Data to use section start
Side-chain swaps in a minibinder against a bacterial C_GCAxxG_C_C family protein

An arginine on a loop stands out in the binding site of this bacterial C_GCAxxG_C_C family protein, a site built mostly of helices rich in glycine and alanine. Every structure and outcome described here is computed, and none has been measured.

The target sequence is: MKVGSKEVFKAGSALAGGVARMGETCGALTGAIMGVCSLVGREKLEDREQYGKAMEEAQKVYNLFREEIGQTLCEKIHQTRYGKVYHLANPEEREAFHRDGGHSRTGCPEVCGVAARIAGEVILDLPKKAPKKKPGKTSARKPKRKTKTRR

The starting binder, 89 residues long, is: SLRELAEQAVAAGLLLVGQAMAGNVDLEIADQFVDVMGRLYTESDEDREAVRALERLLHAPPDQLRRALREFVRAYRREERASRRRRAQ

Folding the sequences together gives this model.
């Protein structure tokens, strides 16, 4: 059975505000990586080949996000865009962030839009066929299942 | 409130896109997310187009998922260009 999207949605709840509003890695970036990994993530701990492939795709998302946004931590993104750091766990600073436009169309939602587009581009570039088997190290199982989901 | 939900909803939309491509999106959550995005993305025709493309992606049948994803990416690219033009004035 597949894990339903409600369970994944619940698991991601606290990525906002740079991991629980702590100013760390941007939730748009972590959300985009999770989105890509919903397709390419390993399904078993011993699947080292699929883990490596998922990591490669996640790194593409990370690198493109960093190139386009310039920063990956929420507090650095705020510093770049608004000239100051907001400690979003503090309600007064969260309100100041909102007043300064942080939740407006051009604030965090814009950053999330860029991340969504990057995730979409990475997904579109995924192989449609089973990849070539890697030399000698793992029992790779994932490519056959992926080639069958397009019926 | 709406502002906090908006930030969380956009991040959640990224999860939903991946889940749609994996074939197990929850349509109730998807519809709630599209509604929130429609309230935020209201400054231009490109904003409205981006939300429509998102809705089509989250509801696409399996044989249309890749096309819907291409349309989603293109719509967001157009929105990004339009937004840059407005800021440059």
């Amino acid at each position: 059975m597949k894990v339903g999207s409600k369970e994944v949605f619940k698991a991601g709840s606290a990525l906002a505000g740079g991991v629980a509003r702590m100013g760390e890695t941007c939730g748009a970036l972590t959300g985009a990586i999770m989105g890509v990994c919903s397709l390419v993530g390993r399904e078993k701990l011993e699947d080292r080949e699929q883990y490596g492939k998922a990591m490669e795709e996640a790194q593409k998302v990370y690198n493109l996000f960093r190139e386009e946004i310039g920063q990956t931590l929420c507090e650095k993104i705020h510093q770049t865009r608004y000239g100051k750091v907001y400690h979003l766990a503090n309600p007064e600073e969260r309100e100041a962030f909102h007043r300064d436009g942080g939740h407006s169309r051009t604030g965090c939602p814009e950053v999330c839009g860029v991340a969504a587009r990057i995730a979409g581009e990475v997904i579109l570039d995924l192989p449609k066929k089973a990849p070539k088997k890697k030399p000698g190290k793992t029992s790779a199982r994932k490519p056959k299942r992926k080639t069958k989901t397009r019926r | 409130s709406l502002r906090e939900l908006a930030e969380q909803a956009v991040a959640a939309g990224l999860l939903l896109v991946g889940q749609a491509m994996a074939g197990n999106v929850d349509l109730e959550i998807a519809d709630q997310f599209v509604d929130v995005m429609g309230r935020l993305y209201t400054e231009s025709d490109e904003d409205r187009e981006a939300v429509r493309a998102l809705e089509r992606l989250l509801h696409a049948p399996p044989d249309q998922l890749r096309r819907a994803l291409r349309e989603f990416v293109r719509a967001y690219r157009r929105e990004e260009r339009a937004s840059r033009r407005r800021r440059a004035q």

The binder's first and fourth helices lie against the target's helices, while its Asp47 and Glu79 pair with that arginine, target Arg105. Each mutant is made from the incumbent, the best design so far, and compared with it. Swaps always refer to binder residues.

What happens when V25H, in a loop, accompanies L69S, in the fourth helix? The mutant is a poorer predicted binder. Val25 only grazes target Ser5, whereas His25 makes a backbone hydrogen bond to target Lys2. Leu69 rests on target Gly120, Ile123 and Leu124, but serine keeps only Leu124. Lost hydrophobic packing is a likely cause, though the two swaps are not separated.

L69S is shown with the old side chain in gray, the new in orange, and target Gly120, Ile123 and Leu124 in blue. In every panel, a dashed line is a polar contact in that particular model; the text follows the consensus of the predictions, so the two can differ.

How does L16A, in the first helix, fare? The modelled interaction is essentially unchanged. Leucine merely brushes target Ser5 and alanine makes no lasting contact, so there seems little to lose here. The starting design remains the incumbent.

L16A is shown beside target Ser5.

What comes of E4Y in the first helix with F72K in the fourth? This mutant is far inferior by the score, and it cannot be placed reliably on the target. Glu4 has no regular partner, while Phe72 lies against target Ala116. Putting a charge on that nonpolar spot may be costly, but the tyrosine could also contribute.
Data to use section end
Task objective: Find all lines holding the word "starting" in the records above and copy them.

Response below:
The starting binder, 89 residues long, is: SLRELAEQAVAAGLLLVGQAMAGNVDLEIADQFVDVMGRLYTESDEDREAVRALERLLHAPPDQLRRALREFVRAYRREERASRRRRAQ
How does L16A, in the first helix, fare? The modelled interaction is essentially unchanged. Leucine merely brushes target Ser5 and alanine makes no lasting contact, so there seems little to lose here. The starting design remains the incumbent.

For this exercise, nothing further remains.